**What needs to be done:**
In the entries that follow, the first line to write out is the one containing "L18H overlaid on", and the last is the one containing "L18P/D28E, in step". Reproduce that stretch exactly, with nothing before or after it.

[The input Boundary: Start]

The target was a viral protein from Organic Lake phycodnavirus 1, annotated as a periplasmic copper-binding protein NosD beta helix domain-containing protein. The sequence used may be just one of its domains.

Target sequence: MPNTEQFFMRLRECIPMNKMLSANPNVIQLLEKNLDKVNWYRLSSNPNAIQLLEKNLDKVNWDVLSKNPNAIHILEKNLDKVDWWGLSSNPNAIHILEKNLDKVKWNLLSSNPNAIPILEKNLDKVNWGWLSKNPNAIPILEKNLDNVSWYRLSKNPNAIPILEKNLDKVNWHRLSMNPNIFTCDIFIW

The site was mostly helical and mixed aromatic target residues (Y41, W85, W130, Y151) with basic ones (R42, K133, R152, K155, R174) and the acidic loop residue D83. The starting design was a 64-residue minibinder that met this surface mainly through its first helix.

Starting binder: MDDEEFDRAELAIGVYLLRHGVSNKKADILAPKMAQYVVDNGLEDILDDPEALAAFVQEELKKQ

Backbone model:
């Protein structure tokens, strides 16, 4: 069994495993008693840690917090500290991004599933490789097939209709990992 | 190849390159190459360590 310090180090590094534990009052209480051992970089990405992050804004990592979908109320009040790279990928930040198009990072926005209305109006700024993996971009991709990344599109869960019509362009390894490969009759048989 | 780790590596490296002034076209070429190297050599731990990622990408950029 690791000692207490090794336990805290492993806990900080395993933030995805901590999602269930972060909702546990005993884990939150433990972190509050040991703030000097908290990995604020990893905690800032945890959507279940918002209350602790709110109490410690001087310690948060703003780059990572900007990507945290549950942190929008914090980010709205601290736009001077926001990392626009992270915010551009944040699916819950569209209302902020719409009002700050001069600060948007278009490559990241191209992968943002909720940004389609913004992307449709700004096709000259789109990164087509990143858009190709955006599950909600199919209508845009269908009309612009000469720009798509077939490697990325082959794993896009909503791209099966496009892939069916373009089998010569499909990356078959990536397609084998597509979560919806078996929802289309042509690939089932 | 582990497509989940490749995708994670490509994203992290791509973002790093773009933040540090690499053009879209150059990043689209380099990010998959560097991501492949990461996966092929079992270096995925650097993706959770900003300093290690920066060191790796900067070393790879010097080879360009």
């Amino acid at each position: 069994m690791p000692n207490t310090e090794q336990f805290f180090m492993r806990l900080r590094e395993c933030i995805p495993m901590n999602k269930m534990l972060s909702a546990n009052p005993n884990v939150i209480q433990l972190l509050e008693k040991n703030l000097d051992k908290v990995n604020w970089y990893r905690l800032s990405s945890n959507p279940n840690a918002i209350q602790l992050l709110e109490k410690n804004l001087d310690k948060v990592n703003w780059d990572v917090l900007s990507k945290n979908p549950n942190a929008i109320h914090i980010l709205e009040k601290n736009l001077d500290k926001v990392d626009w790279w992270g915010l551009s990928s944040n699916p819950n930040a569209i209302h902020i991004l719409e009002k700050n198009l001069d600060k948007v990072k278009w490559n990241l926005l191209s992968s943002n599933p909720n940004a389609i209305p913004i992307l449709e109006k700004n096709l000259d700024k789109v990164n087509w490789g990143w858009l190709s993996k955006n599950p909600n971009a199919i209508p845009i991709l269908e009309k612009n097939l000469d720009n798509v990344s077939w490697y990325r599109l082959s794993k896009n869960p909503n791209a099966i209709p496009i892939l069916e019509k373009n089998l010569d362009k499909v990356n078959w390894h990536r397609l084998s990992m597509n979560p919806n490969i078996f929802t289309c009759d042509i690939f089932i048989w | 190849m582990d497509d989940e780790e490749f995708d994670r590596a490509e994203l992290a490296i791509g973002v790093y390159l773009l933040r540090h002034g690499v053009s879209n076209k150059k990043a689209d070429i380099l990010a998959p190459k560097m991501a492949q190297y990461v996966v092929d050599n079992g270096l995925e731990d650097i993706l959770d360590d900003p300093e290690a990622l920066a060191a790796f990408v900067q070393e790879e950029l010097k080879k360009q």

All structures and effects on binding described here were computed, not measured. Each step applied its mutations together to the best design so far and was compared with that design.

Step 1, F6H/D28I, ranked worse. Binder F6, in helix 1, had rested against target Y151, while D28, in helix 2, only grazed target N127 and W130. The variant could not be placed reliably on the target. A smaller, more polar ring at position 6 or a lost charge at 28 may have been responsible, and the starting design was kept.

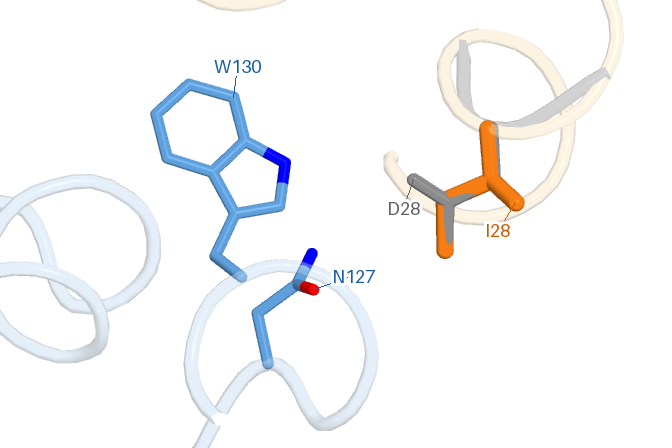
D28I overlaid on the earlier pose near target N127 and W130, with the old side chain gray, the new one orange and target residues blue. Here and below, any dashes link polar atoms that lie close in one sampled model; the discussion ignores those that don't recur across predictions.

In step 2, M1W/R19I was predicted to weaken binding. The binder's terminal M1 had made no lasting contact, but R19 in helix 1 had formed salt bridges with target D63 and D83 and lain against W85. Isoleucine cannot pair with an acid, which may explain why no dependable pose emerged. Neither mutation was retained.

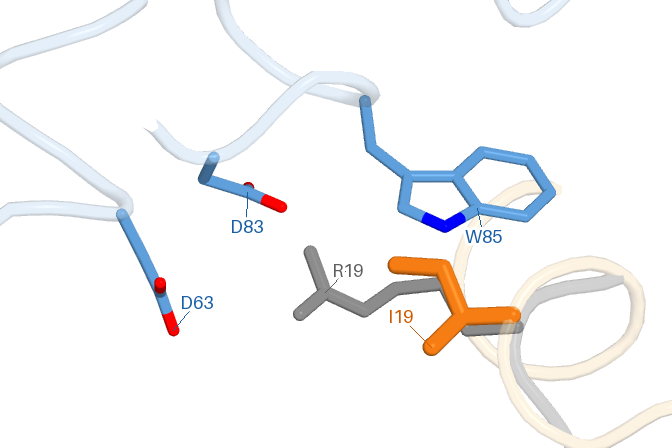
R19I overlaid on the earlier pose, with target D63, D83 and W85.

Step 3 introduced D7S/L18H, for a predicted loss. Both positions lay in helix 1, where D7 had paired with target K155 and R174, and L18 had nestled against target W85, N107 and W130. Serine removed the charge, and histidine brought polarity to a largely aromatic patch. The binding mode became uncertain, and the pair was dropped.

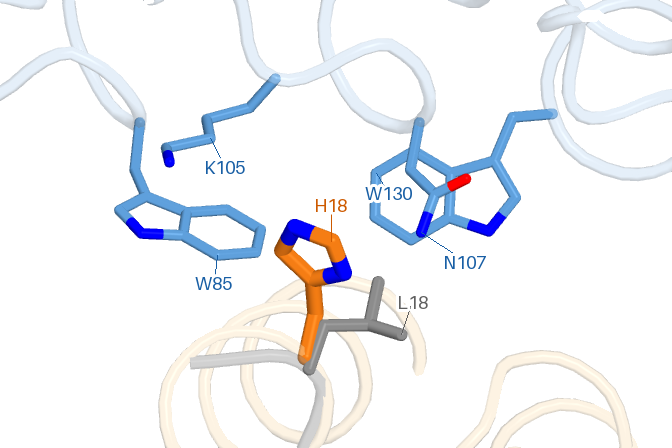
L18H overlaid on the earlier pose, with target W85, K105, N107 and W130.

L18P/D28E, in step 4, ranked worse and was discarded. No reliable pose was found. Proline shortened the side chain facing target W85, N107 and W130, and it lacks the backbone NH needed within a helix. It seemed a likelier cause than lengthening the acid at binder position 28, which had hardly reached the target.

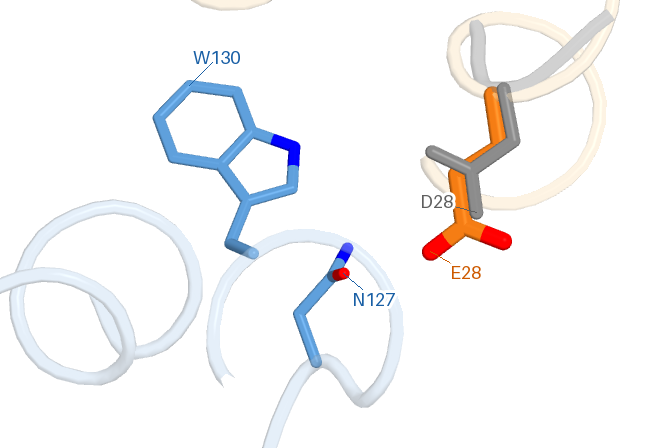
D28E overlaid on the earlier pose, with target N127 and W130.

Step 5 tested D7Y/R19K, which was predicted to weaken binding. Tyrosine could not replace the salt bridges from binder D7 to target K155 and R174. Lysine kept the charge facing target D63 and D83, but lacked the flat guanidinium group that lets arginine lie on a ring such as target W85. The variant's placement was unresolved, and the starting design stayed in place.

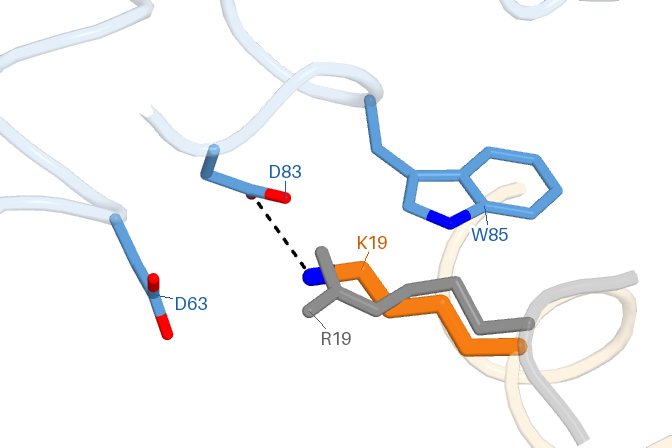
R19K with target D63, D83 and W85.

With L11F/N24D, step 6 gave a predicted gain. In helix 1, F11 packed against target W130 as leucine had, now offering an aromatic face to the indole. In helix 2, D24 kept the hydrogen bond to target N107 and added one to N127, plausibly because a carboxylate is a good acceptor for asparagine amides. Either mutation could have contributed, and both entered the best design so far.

[The input Boundary: End]

**Exercise result:**
L18H overlaid on the earlier pose, with target W85, K105, N107 and W130.

L18P/D28E, in step 4, ranked worse and was discarded. No reliable pose was found. Proline shortened the side chain facing target W85, N107 and W130, and it lacks the backbone NH needed within a helix. It seemed a likelier cause than lengthening the acid at binder position 28, which had hardly reached the target.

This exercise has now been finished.